Voxweb
- Company type: Private
- Website type: Social Networking (Image Sharing)
- Founded: 2015
- Founder: Yash Mishra
- Industry: Internet
- Website: voxweb.rocks

= VoxWeb =

Indian social media app featuring voice-augmented photos

VoxWeb is a special purpose messaging and social networking application developed around speaking pictures or "voxies". In addition to mainstream online communication usage, users can augment their photos by adding a voice caption of up to 11 seconds in lieu of a text caption. A voice-augmented photo or a voxie is depicted as an image underlined by an orange line which speaks upon tapping the picture.

==History==
The application was designed by IIT Kanpur graduate Yash Mishra and was rolled out on iOS and Android operating systems. VoxWeb's iOS and Android apps along with the backend for the communication platform were developed using $100,000 of money put in by company promoters. The first capital infusion took place in November 2015 when a group of individual investors invested $350,000 in the company.

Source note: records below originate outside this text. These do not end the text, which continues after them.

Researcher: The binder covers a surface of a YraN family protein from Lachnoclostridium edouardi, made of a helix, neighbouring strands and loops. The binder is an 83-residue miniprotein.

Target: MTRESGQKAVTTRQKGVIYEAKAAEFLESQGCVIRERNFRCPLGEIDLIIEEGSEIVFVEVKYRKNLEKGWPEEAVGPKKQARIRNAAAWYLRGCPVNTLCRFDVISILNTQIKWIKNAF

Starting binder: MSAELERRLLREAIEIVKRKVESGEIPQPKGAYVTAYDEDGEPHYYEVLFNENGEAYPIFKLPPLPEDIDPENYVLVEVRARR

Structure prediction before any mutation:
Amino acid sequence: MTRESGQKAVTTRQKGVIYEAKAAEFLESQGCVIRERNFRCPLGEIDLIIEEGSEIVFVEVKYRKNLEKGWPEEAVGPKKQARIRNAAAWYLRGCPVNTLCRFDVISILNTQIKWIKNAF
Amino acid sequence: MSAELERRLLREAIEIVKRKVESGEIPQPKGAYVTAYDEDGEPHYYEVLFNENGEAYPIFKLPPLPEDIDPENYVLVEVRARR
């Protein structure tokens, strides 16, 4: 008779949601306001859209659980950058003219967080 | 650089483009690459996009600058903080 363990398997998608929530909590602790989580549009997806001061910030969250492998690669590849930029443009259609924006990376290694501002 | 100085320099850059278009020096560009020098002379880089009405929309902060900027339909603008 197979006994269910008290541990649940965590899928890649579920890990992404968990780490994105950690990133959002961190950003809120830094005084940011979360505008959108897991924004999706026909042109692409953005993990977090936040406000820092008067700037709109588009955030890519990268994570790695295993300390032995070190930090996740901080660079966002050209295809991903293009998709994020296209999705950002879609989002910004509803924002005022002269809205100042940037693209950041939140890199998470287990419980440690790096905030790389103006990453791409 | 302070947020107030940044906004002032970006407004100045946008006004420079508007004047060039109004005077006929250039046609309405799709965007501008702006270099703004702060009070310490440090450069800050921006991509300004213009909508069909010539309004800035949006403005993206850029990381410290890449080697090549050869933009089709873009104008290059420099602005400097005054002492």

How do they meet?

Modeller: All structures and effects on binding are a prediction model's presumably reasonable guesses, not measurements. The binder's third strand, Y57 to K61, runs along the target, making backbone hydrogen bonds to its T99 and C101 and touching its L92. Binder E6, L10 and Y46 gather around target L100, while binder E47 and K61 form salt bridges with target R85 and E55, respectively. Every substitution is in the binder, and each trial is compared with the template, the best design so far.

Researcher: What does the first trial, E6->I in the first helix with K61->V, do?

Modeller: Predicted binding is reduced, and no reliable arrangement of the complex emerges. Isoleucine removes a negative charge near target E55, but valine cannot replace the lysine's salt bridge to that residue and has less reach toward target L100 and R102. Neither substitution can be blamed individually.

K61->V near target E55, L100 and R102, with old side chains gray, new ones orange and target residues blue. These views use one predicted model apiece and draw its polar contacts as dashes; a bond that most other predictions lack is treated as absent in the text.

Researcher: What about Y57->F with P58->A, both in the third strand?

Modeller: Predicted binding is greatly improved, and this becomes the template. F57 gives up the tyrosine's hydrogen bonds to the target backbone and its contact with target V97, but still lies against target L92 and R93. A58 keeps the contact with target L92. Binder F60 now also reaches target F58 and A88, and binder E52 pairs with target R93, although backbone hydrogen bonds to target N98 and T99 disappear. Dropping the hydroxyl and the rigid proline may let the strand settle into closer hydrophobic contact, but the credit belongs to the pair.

Users and celebs have used speaking pictures to capture moments as voice augmented photographs are able to capture both atmosphere of the picture and the emotions of the photographer. The trend was amplified in January 2016 when Quantico star Priyanka Chopra used a voxie to thank her fans after winning the People's Choice Awards. Subsequently, many other celebrities, including Amitabh Bachchan and Sunny Leone followed the suit and took to the platform to send speaking messages.

==Product==
Speaking pictures, or Voxies, allows users to add an 11-second voice clip to pictures, and share it through various social platforms. In order to play the speaking picture, a user is required to download the VoxWeb app. It also has a social media portal called Life, where any user can access or upload speaking pictures. This app is available on both Android and iOS platforms for free. In June 2016, it introduced a feature called "P-mode" that allows users to listen to a message privately.